(Beginning of Given information)

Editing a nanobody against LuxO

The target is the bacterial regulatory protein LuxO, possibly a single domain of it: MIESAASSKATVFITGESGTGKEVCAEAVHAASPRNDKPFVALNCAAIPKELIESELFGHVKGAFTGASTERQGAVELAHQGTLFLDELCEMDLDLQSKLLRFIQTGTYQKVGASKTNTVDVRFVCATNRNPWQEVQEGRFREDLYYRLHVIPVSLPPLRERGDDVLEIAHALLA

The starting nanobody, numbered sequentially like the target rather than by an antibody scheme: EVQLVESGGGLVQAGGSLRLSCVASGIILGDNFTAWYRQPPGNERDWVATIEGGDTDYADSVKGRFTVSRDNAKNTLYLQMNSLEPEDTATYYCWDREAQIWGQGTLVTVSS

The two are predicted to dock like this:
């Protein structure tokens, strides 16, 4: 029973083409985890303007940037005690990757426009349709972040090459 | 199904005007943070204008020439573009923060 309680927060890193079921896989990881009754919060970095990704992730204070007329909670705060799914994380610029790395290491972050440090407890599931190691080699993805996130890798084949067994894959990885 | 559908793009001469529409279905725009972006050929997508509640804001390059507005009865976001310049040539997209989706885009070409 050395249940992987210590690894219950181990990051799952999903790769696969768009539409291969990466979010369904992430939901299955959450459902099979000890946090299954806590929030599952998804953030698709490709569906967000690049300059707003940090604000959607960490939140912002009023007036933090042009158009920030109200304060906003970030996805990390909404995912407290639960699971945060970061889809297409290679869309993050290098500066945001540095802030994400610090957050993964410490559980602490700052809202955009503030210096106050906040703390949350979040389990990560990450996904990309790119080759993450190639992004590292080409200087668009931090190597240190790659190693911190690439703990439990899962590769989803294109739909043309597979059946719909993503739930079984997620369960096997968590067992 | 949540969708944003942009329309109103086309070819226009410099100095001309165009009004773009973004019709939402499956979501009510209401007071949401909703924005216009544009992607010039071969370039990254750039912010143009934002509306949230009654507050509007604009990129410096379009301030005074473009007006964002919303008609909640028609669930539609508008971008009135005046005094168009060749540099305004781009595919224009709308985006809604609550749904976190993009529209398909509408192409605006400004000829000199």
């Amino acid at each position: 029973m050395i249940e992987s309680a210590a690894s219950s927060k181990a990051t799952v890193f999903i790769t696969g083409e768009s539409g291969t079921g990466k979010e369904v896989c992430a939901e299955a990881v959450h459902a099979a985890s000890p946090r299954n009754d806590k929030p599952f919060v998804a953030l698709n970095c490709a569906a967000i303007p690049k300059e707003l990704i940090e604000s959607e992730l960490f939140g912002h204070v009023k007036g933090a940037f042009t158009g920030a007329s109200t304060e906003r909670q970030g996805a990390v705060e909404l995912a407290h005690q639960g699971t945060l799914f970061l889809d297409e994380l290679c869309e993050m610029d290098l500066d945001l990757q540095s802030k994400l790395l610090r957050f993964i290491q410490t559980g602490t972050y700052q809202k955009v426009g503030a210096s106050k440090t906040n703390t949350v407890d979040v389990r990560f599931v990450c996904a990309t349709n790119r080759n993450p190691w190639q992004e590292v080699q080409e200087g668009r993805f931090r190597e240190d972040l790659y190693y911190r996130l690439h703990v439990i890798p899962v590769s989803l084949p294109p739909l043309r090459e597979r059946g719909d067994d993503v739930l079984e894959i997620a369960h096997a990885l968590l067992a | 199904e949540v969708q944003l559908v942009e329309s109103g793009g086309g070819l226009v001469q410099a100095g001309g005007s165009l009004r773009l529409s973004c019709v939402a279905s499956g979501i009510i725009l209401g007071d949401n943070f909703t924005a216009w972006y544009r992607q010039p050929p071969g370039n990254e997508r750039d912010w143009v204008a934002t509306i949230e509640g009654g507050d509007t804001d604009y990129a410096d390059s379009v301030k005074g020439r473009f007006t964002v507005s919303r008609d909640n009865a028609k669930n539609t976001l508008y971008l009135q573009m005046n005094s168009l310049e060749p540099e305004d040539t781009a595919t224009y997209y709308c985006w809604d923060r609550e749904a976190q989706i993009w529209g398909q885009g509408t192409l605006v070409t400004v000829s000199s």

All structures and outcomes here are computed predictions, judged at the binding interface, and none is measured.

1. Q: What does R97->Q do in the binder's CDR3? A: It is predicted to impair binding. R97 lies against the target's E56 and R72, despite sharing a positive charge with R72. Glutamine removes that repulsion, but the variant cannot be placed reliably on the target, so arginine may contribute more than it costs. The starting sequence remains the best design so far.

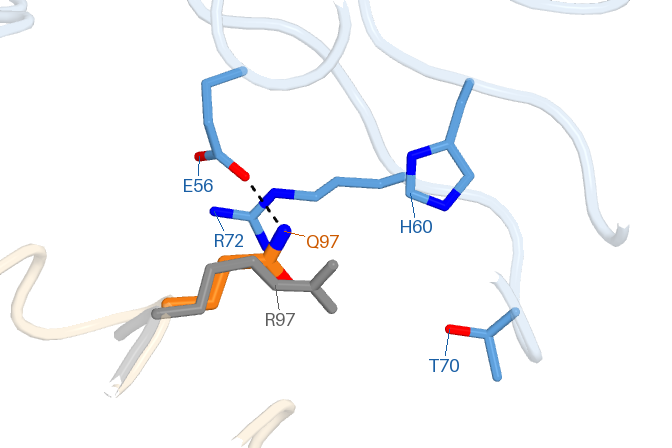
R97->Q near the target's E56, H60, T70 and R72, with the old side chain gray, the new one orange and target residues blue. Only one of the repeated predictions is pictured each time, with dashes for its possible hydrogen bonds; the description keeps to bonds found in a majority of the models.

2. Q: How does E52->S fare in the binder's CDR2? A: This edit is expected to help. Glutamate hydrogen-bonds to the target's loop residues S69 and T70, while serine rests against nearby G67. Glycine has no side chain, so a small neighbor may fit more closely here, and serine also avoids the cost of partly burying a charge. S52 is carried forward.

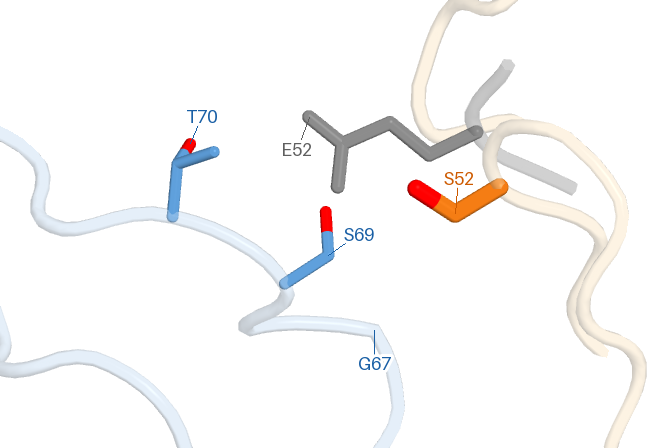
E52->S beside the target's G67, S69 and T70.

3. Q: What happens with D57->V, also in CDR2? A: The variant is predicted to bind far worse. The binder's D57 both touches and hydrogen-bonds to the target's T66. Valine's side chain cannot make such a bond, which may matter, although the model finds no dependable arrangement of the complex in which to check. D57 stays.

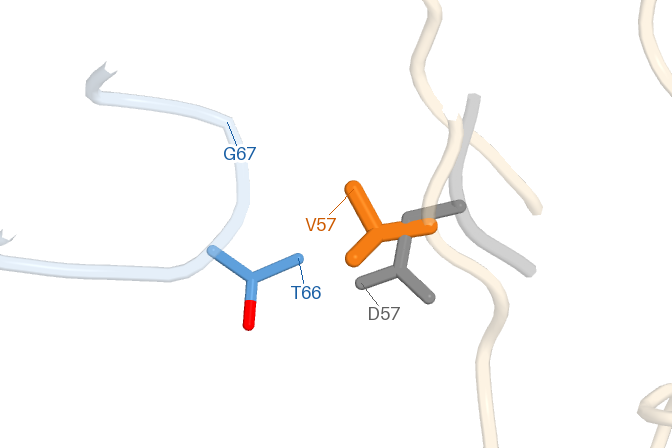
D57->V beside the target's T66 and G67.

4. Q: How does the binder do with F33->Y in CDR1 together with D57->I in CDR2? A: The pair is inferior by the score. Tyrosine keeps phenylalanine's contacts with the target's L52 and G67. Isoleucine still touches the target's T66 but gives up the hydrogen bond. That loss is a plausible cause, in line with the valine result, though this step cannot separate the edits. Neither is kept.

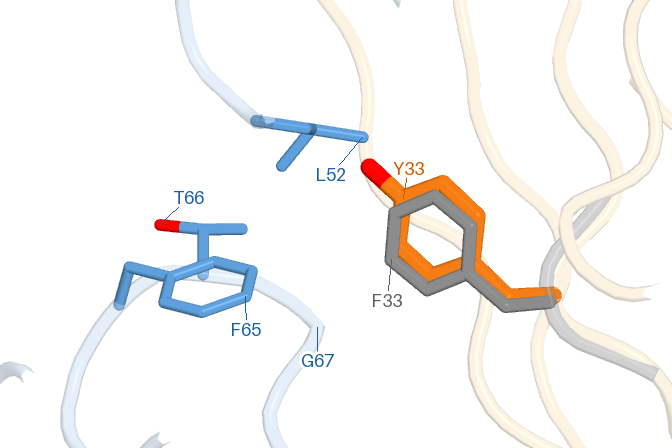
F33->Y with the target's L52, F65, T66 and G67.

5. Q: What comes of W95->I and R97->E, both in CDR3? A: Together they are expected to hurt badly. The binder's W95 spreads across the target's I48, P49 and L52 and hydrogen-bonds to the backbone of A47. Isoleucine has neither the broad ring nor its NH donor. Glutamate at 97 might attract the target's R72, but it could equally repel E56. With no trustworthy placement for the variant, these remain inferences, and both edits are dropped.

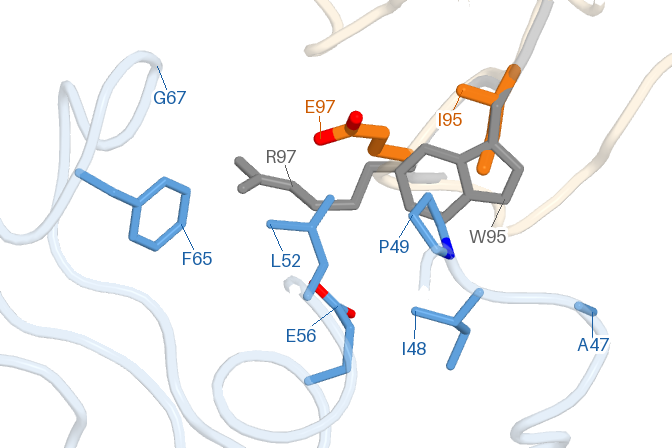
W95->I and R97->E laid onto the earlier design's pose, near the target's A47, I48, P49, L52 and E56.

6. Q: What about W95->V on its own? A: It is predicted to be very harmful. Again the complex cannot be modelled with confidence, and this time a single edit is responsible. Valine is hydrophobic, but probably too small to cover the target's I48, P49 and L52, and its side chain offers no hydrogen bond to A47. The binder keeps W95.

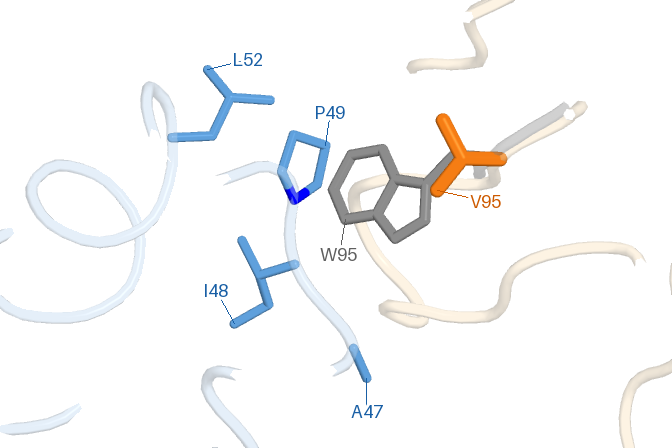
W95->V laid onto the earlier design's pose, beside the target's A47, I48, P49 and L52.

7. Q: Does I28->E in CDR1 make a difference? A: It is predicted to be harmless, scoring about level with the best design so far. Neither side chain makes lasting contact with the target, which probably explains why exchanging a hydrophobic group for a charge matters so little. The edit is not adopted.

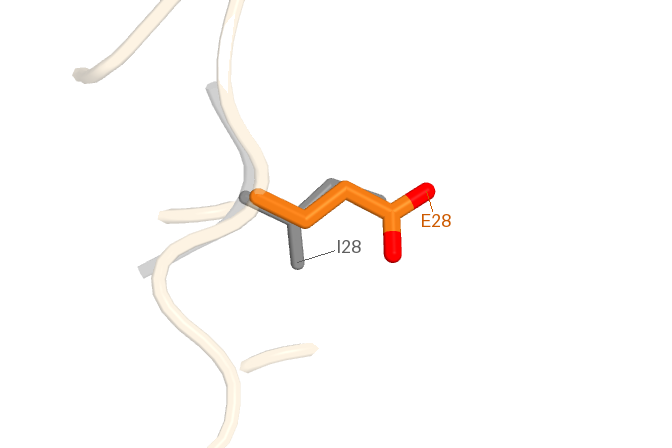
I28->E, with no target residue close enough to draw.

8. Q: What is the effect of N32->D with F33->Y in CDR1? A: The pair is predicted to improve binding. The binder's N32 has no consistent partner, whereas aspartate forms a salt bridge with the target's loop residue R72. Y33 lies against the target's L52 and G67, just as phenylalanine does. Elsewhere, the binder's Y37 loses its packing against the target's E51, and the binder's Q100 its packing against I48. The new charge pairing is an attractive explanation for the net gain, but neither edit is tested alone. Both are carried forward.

(End of Given information)

Could you transcribe the entries exactly, from the first line through the line containing "The two are", and give nothing more?

● **Exercise response**:
Editing a nanobody against LuxO

The target is the bacterial regulatory protein LuxO, possibly a single domain of it: MIESAASSKATVFITGESGTGKEVCAEAVHAASPRNDKPFVALNCAAIPKELIESELFGHVKGAFTGASTERQGAVELAHQGTLFLDELCEMDLDLQSKLLRFIQTGTYQKVGASKTNTVDVRFVCATNRNPWQEVQEGRFREDLYYRLHVIPVSLPPLRERGDDVLEIAHALLA

The starting nanobody, numbered sequentially like the target rather than by an antibody scheme: EVQLVESGGGLVQAGGSLRLSCVASGIILGDNFTAWYRQPPGNERDWVATIEGGDTDYADSVKGRFTVSRDNAKNTLYLQMNSLEPEDTATYYCWDREAQIWGQGTLVTVSS

The two are predicted to dock like this:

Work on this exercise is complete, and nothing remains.